- Assignment:
Go through the material and copy each line in which the word "than" shows up.

- Given data:
::::::

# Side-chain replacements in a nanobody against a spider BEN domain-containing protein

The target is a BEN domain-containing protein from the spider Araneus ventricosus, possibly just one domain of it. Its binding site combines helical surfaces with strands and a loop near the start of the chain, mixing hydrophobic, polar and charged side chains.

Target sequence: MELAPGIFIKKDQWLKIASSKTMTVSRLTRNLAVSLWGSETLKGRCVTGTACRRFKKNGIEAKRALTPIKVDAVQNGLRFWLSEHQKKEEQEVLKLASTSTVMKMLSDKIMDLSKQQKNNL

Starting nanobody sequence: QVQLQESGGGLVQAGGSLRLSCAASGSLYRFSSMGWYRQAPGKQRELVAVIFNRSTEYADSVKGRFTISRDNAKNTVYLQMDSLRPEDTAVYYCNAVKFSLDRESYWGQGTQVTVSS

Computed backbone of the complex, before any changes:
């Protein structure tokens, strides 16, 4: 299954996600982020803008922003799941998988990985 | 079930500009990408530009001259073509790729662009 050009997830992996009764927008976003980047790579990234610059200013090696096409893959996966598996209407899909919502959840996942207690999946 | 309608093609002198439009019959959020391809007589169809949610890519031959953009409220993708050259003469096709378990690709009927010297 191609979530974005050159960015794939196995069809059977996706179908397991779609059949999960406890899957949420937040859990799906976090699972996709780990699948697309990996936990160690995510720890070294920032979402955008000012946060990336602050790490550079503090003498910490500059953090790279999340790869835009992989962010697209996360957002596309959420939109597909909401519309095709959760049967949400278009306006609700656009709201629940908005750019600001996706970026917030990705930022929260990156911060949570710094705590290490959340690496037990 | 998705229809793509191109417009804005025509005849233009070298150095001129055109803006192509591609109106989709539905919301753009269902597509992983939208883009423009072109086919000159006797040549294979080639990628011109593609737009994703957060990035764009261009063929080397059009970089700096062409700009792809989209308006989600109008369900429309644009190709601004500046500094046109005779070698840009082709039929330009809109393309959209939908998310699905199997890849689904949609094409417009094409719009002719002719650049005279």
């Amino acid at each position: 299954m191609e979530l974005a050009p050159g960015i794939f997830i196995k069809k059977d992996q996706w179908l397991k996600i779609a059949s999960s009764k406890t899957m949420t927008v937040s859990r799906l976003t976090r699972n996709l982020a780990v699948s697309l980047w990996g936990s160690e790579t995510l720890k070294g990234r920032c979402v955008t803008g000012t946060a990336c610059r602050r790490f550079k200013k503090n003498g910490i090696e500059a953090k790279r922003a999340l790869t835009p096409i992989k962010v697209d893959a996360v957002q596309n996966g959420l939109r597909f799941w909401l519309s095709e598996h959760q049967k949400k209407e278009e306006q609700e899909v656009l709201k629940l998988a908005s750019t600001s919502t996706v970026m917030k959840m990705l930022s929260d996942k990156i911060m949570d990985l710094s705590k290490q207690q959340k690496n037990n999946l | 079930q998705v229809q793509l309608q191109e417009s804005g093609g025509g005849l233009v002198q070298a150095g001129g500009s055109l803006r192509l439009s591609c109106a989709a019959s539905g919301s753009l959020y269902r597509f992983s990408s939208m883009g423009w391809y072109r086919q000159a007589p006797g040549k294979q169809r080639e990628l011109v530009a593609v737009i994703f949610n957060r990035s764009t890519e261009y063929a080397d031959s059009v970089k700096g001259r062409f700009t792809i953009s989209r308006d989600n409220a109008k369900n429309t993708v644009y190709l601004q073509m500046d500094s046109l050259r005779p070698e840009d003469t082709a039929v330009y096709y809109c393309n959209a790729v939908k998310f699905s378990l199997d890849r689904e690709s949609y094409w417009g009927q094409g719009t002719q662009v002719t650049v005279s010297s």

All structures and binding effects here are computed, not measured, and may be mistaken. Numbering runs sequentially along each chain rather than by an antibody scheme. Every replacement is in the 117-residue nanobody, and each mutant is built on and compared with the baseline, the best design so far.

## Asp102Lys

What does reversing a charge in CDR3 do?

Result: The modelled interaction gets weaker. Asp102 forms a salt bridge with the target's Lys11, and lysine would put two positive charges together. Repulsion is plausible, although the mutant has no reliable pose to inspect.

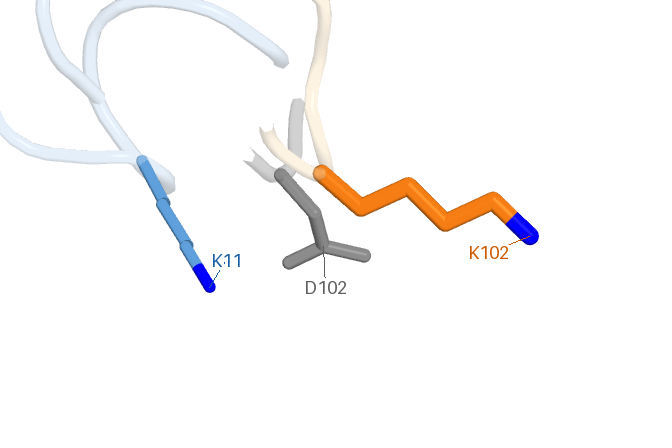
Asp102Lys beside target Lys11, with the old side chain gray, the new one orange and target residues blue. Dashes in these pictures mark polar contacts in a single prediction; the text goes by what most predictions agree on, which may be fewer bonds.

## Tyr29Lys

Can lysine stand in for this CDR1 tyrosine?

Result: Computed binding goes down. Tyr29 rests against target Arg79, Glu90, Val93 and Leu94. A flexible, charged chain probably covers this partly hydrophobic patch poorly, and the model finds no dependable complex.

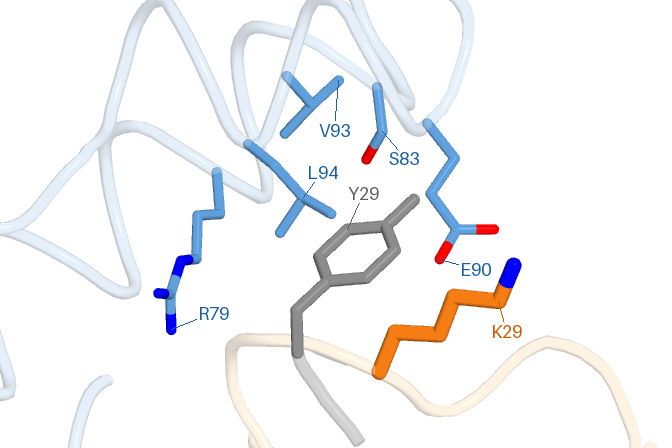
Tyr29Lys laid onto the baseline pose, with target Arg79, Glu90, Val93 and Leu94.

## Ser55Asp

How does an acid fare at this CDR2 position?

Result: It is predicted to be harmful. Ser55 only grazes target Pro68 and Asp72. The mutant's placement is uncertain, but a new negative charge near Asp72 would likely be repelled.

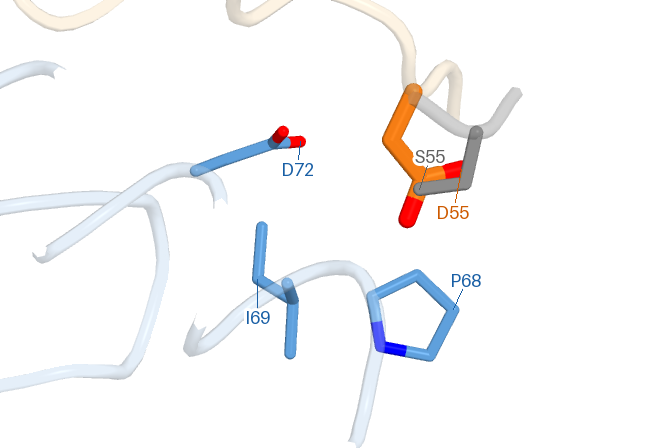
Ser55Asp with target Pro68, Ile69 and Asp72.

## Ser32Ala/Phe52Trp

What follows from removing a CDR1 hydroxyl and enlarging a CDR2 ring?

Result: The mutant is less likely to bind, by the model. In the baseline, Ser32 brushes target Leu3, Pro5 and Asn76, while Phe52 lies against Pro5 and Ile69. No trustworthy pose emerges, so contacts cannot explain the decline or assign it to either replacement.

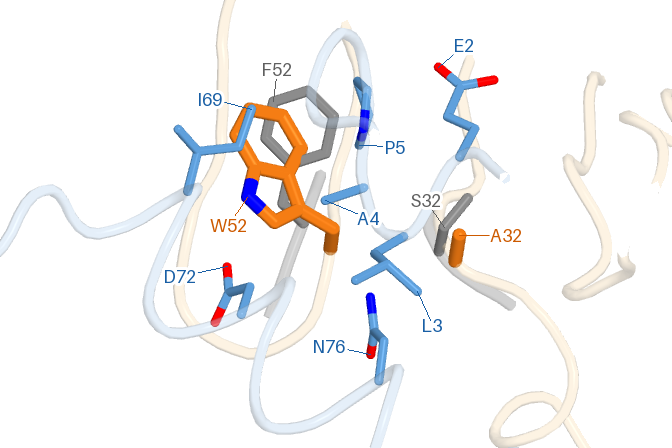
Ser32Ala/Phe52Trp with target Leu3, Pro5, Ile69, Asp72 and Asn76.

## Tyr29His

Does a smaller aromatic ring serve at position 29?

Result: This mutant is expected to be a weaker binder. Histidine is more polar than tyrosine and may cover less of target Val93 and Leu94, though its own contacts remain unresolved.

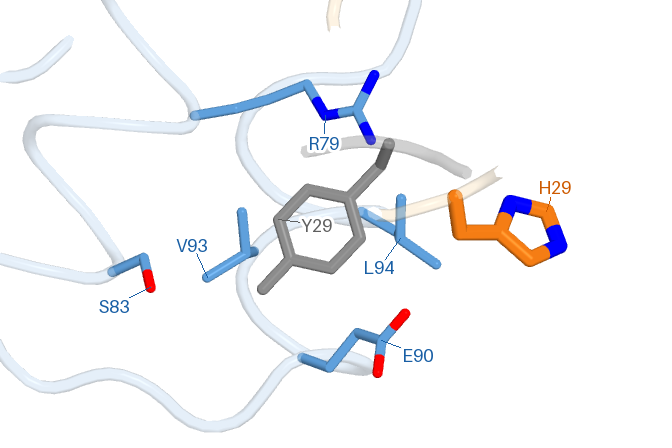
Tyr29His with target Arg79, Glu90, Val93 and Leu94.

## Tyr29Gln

::::::

- Exercise response:
All structures and binding effects here are computed, not measured, and may be mistaken. Numbering runs sequentially along each chain rather than by an antibody scheme. Every replacement is in the 117-residue nanobody, and each mutant is built on and compared with the baseline, the best design so far.
Result: This mutant is expected to be a weaker binder. Histidine is more polar than tyrosine and may cover less of target Val93 and Leu94, though its own contacts remain unresolved.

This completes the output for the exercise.